* To the Brittany Clingen Carl op-ed…
Beyond supporting Rauner during his 2014 campaign, I also briefly worked in his administration this summer. I learned firsthand during that time how strident the Rauners are in their support of abortion, so I’m not going to attempt here to prove to them how morally wrong it is. I won’t try to convince them that abortion is murder; that claiming to fight for women’s rights is contrary to allowing millions of them to be exterminated in utero; that science proves life begins at conception; that pre-born children are more than just “clumps of cells.” (Perhaps on this last item, the Rauners can refer to a recent social media post by the Ounce of Prevention Fund, where Diana Rauner is president. A Sept. 18 Ounce of Prevention Fund Facebook post said: “Parenting begins before your baby is even born: Did you know babies’ taste buds begin developing at 8 weeks? Research suggests that what you eat during your pregnancy impacts what your child eats as they grow up — so time to start developing their taste for veggies now!”)
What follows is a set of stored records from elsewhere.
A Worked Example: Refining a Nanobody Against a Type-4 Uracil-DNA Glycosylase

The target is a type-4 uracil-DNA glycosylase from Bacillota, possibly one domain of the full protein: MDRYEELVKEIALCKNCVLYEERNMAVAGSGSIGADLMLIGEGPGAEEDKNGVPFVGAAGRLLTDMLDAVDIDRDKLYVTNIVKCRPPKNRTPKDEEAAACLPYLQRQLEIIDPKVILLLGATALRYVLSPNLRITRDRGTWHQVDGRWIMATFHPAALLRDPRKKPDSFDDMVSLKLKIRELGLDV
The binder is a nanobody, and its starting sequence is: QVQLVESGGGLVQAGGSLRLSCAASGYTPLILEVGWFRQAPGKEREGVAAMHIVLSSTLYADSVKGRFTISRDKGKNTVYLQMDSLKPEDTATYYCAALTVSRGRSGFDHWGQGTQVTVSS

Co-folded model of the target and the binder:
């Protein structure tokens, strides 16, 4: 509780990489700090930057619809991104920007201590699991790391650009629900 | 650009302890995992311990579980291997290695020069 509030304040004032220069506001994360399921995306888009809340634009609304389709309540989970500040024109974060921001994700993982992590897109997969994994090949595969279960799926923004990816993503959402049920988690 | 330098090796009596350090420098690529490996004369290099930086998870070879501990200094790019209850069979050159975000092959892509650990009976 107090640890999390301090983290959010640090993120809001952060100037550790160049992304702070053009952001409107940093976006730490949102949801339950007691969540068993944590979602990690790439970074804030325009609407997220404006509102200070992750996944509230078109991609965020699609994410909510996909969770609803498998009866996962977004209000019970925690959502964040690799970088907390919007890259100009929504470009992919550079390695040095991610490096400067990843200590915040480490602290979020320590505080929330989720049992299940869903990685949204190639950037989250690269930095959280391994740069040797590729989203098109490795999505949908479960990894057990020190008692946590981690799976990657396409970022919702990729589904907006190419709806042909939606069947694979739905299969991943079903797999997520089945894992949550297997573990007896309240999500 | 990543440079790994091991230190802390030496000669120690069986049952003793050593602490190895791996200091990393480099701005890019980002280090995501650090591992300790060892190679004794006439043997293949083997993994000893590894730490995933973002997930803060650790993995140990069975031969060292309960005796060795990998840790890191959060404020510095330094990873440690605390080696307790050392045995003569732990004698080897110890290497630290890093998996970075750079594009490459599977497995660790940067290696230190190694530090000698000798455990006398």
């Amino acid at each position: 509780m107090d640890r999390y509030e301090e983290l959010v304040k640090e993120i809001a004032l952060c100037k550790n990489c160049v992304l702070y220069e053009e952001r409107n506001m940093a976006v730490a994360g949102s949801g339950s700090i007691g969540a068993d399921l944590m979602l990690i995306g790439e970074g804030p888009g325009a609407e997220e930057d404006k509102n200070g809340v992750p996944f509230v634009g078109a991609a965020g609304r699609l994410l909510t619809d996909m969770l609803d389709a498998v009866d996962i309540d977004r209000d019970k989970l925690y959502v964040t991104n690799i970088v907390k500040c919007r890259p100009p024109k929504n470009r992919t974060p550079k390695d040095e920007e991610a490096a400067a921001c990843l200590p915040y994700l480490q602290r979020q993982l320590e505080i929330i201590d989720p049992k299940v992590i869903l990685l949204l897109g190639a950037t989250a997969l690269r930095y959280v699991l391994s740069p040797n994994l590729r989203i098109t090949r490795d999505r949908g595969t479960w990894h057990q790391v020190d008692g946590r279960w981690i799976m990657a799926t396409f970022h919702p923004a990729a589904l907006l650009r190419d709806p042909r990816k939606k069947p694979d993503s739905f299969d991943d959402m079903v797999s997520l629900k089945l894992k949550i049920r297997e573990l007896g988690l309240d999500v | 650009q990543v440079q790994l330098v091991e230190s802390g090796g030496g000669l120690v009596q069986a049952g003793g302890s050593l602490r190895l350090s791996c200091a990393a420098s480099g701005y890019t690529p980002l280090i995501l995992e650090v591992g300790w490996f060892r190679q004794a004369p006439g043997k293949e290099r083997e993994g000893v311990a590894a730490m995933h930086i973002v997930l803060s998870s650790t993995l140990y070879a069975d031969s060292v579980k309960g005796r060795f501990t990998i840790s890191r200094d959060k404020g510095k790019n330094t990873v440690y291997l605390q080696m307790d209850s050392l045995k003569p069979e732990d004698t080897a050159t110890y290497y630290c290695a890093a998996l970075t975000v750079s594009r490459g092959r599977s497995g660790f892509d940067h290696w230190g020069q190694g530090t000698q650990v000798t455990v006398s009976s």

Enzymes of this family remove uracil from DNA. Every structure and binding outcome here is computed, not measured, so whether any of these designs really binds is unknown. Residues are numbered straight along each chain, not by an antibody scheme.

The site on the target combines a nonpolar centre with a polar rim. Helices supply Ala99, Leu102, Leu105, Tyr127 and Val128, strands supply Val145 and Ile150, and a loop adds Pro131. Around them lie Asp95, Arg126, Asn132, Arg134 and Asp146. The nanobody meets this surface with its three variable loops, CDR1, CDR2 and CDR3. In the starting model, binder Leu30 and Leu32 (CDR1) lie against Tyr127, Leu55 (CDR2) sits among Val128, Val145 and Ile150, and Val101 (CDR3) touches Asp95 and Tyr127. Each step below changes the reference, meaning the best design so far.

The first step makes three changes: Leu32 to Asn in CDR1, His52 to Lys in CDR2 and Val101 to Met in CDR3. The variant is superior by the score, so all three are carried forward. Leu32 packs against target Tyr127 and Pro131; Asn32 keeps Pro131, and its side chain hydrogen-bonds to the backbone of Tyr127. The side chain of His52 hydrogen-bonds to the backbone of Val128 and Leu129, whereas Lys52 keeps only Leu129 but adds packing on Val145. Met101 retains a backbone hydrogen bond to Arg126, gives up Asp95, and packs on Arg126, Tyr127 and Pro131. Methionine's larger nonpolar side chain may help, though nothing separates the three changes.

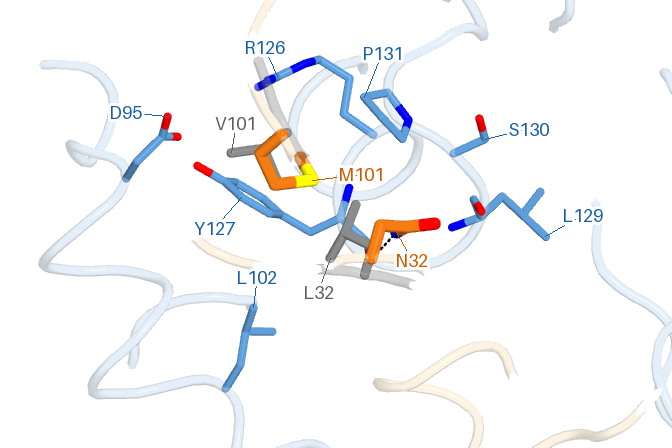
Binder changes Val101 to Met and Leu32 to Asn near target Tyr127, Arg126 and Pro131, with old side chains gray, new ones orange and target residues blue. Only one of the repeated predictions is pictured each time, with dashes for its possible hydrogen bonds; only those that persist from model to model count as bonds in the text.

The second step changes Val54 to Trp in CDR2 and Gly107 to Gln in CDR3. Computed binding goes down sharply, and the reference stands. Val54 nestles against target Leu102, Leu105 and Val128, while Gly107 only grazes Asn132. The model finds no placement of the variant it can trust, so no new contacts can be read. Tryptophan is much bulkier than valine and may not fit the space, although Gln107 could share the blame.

Since moral arguments will not resonate, I’ll stick to the political and economic ones.
In April, the governor’s office stated he did not support HB 40 due to “the sharp divisions of opinion of taxpayer funding of abortion.” Rauner’s initial assessment of the situation is correct, and he should stick to it. Taxpayers on both sides of the abortion debate are deeply divided over whether taxpayers should pay for abortions, especially abortions that are entirely elective and are not related to rape, incest and/or the life of the mother.
The governor should stick to the theme that was his battle cry during the 2014 campaign: Protect taxpayers. Forcing taxpayers to pay for elective abortions is not consistent with the promises Rauner made when he ran for office. […]
If Rauner wants voters — especially those who comprise his conservative base — to believe anything he says on the campaign trail in 2018, he should veto the abortion bill on his desk. If Gov. Rauner truly believes in doing what’s best for taxpayers, he must veto the legislation.